§ Problem statement
All lines of the records below that contain the word "against" must be listed.

Listed entries below:

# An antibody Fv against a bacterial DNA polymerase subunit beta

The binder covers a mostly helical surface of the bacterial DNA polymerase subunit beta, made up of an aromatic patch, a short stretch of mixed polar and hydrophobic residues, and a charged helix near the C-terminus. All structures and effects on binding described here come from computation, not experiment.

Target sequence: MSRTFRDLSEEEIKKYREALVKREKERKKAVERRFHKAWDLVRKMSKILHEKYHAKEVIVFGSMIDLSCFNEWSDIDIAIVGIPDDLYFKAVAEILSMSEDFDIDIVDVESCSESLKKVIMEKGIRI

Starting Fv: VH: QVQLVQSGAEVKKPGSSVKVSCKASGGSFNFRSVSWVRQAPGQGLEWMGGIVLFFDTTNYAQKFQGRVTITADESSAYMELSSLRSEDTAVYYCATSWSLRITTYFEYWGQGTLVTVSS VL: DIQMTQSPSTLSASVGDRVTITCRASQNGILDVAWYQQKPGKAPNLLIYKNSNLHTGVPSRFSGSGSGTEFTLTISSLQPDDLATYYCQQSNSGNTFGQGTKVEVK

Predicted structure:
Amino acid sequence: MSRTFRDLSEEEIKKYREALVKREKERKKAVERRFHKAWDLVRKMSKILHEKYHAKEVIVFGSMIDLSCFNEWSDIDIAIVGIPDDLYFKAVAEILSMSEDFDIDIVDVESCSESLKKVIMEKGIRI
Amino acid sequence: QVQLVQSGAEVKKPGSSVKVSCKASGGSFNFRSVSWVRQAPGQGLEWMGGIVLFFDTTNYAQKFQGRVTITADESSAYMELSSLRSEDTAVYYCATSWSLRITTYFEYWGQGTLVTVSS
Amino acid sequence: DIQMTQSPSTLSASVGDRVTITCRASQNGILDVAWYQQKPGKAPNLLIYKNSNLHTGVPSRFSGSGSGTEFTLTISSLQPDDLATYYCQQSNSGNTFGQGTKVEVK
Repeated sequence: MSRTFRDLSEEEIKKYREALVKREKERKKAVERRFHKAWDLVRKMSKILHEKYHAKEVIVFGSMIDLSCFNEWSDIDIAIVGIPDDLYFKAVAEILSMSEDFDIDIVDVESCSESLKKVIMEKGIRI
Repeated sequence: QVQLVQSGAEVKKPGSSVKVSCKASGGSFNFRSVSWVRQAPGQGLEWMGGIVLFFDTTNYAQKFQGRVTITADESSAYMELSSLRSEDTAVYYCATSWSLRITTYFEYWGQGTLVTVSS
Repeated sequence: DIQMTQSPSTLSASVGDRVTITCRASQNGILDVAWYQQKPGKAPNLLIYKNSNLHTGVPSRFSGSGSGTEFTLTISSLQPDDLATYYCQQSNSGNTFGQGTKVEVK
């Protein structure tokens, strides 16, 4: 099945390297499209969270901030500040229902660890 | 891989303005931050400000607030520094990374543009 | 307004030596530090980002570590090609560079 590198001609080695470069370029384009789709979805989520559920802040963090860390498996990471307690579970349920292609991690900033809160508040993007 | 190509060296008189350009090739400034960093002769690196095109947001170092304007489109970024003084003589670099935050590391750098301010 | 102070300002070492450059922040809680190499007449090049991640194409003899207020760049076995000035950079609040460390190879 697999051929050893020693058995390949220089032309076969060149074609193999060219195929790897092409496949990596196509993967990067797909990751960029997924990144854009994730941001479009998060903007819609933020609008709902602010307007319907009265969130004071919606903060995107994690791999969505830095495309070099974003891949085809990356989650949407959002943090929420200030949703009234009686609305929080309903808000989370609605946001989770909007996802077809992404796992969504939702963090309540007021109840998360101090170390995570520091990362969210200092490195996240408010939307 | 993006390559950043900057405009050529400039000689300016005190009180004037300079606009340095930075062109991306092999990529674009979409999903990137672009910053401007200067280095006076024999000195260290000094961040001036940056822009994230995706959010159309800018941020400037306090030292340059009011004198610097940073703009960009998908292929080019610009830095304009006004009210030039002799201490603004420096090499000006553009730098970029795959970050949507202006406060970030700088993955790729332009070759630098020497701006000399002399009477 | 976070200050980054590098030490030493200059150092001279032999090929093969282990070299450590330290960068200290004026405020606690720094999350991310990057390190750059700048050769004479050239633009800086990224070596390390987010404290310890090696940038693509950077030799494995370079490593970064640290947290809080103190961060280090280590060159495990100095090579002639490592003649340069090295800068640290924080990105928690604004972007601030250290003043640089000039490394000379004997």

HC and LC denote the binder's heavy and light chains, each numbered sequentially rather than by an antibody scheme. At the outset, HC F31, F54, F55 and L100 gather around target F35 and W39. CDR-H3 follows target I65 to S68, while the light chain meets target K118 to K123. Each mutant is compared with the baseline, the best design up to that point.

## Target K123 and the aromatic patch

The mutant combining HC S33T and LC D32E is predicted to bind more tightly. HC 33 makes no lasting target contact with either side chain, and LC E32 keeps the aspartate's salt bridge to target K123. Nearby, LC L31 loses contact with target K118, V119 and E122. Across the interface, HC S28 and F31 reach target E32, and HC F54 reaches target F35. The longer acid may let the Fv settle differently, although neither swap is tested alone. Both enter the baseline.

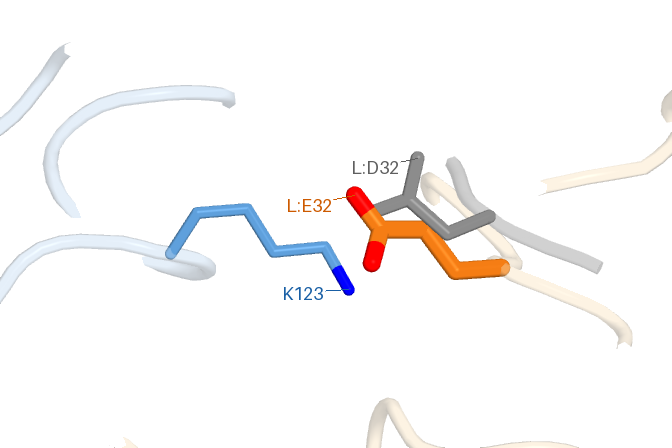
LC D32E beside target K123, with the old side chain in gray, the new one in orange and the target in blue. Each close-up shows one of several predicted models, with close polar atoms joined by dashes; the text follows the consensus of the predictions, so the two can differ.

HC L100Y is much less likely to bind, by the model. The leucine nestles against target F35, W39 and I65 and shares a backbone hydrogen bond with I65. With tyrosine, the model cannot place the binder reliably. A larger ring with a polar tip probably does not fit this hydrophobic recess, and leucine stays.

End of Listed entries.

§ Solution below
# An antibody Fv against a bacterial DNA polymerase subunit beta
HC L100Y is much less likely to bind, by the model. The leucine nestles against target F35, W39 and I65 and shares a backbone hydrogen bond with I65. With tyrosine, the model cannot place the binder reliably. A larger ring with a polar tip probably does not fit this hydrophobic recess, and leucine stays.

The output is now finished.